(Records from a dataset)
———
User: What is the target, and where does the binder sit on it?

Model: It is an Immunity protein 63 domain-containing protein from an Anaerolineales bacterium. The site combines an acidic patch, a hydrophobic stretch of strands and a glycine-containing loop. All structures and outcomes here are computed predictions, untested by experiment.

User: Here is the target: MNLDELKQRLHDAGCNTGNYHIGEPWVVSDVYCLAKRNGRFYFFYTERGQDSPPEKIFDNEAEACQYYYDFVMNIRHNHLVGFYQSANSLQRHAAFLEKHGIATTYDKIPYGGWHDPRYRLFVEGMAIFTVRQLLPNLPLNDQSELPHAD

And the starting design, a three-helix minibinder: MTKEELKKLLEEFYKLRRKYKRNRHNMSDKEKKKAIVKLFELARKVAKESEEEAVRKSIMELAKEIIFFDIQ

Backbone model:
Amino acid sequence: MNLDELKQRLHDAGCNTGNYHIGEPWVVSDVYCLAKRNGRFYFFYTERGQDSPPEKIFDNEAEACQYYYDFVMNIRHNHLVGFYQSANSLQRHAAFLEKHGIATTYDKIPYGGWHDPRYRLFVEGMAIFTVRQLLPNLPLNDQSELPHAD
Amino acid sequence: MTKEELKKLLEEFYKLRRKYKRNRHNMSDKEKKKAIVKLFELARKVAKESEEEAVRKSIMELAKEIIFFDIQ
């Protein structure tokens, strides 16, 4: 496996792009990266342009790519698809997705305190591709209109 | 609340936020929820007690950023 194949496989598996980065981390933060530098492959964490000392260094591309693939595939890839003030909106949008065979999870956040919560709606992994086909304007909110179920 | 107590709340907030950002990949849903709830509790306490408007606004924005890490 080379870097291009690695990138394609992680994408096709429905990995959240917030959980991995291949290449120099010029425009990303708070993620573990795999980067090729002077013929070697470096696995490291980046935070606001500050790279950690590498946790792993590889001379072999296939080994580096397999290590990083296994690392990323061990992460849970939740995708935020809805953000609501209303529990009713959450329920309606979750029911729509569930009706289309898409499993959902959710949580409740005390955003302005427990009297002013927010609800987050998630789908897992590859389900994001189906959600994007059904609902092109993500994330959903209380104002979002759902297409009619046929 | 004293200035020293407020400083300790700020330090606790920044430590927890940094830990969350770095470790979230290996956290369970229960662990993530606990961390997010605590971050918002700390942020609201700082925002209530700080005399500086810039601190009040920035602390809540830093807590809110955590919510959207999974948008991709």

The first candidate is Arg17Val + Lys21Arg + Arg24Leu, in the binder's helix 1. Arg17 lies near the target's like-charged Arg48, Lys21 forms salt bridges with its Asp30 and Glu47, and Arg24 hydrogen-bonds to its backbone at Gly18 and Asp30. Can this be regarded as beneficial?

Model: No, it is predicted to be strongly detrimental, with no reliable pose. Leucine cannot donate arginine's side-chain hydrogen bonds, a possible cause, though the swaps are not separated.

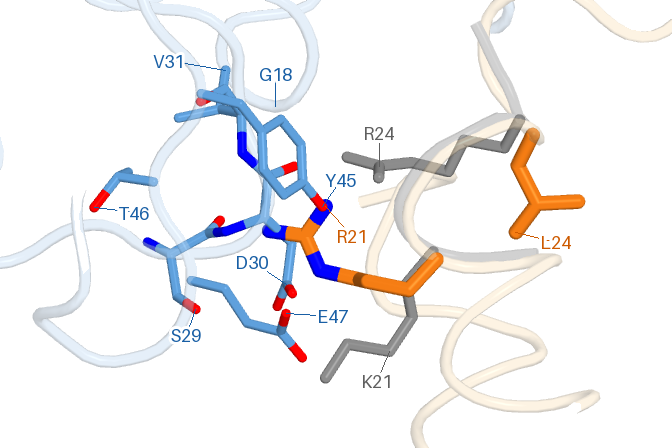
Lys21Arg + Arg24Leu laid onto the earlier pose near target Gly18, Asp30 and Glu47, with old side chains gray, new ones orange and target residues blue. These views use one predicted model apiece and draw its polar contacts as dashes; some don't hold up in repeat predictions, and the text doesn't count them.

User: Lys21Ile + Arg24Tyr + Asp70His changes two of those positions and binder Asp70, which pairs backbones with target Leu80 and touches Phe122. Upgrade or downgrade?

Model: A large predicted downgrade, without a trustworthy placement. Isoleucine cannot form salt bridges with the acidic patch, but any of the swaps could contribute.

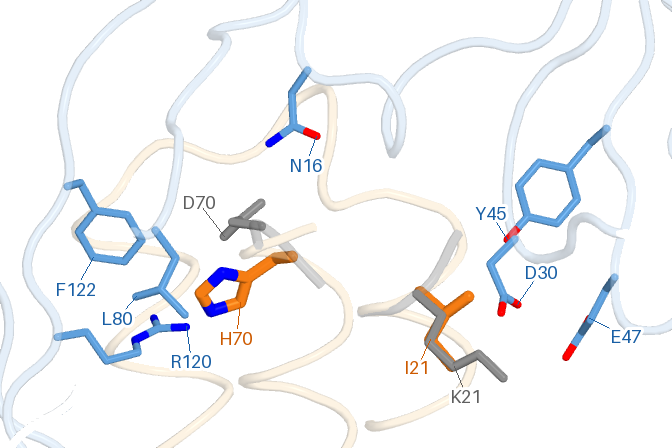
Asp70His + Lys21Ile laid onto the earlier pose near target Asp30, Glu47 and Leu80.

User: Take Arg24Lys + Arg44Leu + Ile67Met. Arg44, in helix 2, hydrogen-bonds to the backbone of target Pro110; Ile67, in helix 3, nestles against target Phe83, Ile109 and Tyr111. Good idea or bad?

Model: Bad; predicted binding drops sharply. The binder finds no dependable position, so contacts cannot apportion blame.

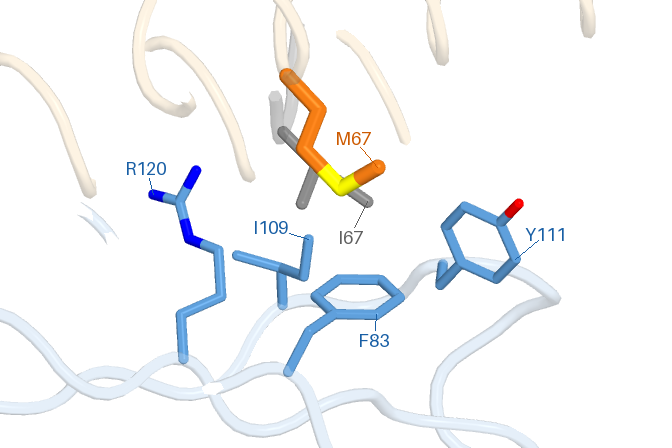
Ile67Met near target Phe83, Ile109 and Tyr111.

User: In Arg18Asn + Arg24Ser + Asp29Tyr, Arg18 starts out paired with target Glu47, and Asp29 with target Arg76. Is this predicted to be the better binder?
———
▶ Exercise details: All of the data above is to be repeated exactly, with the pictures left out.

▶ Reply:
User: What is the target, and where does the binder sit on it?

Model: It is an Immunity protein 63 domain-containing protein from an Anaerolineales bacterium. The site combines an acidic patch, a hydrophobic stretch of strands and a glycine-containing loop. All structures and outcomes here are computed predictions, untested by experiment.

User: Here is the target: MNLDELKQRLHDAGCNTGNYHIGEPWVVSDVYCLAKRNGRFYFFYTERGQDSPPEKIFDNEAEACQYYYDFVMNIRHNHLVGFYQSANSLQRHAAFLEKHGIATTYDKIPYGGWHDPRYRLFVEGMAIFTVRQLLPNLPLNDQSELPHAD

And the starting design, a three-helix minibinder: MTKEELKKLLEEFYKLRRKYKRNRHNMSDKEKKKAIVKLFELARKVAKESEEEAVRKSIMELAKEIIFFDIQ

Backbone model:
Amino acid sequence: MNLDELKQRLHDAGCNTGNYHIGEPWVVSDVYCLAKRNGRFYFFYTERGQDSPPEKIFDNEAEACQYYYDFVMNIRHNHLVGFYQSANSLQRHAAFLEKHGIATTYDKIPYGGWHDPRYRLFVEGMAIFTVRQLLPNLPLNDQSELPHAD
Amino acid sequence: MTKEELKKLLEEFYKLRRKYKRNRHNMSDKEKKKAIVKLFELARKVAKESEEEAVRKSIMELAKEIIFFDIQ
């Protein structure tokens, strides 16, 4: 496996792009990266342009790519698809997705305190591709209109 | 609340936020929820007690950023 194949496989598996980065981390933060530098492959964490000392260094591309693939595939890839003030909106949008065979999870956040919560709606992994086909304007909110179920 | 107590709340907030950002990949849903709830509790306490408007606004924005890490 080379870097291009690695990138394609992680994408096709429905990995959240917030959980991995291949290449120099010029425009990303708070993620573990795999980067090729002077013929070697470096696995490291980046935070606001500050790279950690590498946790792993590889001379072999296939080994580096397999290590990083296994690392990323061990992460849970939740995708935020809805953000609501209303529990009713959450329920309606979750029911729509569930009706289309898409499993959902959710949580409740005390955003302005427990009297002013927010609800987050998630789908897992590859389900994001189906959600994007059904609902092109993500994330959903209380104002979002759902297409009619046929 | 004293200035020293407020400083300790700020330090606790920044430590927890940094830990969350770095470790979230290996956290369970229960662990993530606990961390997010605590971050918002700390942020609201700082925002209530700080005399500086810039601190009040920035602390809540830093807590809110955590919510959207999974948008991709």

The first candidate is Arg17Val + Lys21Arg + Arg24Leu, in the binder's helix 1. Arg17 lies near the target's like-charged Arg48, Lys21 forms salt bridges with its Asp30 and Glu47, and Arg24 hydrogen-bonds to its backbone at Gly18 and Asp30. Can this be regarded as beneficial?

Model: No, it is predicted to be strongly detrimental, with no reliable pose. Leucine cannot donate arginine's side-chain hydrogen bonds, a possible cause, though the swaps are not separated.

Lys21Arg + Arg24Leu laid onto the earlier pose near target Gly18, Asp30 and Glu47, with old side chains gray, new ones orange and target residues blue. These views use one predicted model apiece and draw its polar contacts as dashes; some don't hold up in repeat predictions, and the text doesn't count them.

User: Lys21Ile + Arg24Tyr + Asp70His changes two of those positions and binder Asp70, which pairs backbones with target Leu80 and touches Phe122. Upgrade or downgrade?

Model: A large predicted downgrade, without a trustworthy placement. Isoleucine cannot form salt bridges with the acidic patch, but any of the swaps could contribute.

Asp70His + Lys21Ile laid onto the earlier pose near target Asp30, Glu47 and Leu80.

User: Take Arg24Lys + Arg44Leu + Ile67Met. Arg44, in helix 2, hydrogen-bonds to the backbone of target Pro110; Ile67, in helix 3, nestles against target Phe83, Ile109 and Tyr111. Good idea or bad?

Model: Bad; predicted binding drops sharply. The binder finds no dependable position, so contacts cannot apportion blame.

Ile67Met near target Phe83, Ile109 and Tyr111.

User: In Arg18Asn + Arg24Ser + Asp29Tyr, Arg18 starts out paired with target Glu47, and Asp29 with target Arg76. Is this predicted to be the better binder?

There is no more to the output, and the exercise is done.